**PROBLEM TO SOLVE:** In the entries below, begin at the line that has "The first variant" and stop after the line that has "Close-up of P28I"; output those lines exactly, leaving out pictures.

**DATA SHOWN:**
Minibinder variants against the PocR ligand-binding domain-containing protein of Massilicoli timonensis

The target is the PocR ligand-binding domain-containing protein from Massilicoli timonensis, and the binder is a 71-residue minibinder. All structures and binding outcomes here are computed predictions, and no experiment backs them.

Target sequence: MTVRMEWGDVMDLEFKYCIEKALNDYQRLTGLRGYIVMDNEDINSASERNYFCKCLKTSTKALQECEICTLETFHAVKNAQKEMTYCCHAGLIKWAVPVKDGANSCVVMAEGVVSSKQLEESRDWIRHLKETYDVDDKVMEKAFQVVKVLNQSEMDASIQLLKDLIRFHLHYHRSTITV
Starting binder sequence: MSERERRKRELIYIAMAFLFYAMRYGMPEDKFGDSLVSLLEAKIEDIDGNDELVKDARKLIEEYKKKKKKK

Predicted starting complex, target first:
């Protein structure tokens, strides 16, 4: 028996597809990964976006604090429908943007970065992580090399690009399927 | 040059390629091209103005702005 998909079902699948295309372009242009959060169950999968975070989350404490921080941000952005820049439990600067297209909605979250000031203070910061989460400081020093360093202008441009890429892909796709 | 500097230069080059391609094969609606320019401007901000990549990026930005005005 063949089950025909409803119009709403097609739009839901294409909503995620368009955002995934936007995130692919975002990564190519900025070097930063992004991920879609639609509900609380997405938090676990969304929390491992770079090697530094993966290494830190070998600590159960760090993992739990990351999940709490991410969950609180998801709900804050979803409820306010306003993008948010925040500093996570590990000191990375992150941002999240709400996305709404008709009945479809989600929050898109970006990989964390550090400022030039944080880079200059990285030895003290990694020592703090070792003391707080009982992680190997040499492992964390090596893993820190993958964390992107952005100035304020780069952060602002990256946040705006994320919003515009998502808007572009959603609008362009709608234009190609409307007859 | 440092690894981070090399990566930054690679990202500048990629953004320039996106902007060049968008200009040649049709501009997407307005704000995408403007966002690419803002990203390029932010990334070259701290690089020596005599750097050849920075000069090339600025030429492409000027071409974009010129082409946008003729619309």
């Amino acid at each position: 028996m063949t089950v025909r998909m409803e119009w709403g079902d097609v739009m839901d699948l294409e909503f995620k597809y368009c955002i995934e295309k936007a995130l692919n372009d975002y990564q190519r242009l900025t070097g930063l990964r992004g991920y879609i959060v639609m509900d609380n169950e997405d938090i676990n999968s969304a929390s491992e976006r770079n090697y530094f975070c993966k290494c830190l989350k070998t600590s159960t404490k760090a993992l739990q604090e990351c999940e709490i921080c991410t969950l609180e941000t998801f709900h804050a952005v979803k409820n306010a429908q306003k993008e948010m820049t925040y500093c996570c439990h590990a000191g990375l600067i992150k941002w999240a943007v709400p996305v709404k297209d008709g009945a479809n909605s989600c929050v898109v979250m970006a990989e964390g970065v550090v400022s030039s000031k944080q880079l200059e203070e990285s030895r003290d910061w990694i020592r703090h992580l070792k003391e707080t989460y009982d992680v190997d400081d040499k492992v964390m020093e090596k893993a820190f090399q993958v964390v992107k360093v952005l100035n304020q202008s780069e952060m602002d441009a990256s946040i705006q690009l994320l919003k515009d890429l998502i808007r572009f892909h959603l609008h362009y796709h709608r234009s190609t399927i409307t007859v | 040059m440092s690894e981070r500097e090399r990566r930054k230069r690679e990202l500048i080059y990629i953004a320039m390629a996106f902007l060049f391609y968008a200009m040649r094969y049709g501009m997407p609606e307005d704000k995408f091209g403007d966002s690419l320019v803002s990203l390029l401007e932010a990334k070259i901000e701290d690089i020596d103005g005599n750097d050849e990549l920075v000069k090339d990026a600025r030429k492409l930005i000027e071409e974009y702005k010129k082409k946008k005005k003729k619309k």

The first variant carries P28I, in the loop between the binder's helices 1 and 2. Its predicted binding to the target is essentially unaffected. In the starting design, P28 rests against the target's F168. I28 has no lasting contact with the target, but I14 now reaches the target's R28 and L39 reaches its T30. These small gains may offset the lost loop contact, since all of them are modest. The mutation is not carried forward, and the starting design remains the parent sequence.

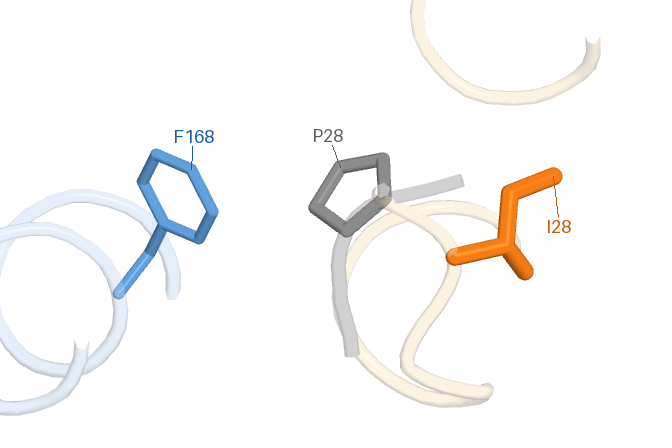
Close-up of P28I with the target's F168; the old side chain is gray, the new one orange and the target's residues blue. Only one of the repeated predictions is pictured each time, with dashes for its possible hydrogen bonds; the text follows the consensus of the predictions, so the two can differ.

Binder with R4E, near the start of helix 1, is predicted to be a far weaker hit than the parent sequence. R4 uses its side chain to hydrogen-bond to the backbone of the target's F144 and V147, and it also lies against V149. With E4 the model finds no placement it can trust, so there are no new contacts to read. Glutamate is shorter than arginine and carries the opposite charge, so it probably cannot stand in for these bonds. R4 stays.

**ANSWER BELOW:**
The first variant carries P28I, in the loop between the binder's helices 1 and 2. Its predicted binding to the target is essentially unaffected. In the starting design, P28 rests against the target's F168. I28 has no lasting contact with the target, but I14 now reaches the target's R28 and L39 reaches its T30. These small gains may offset the lost loop contact, since all of them are modest. The mutation is not carried forward, and the starting design remains the parent sequence.

Close-up of P28I with the target's F168; the old side chain is gray, the new one orange and the target's residues blue. Only one of the repeated predictions is pictured each time, with dashes for its possible hydrogen bonds; the text follows the consensus of the predictions, so the two can differ.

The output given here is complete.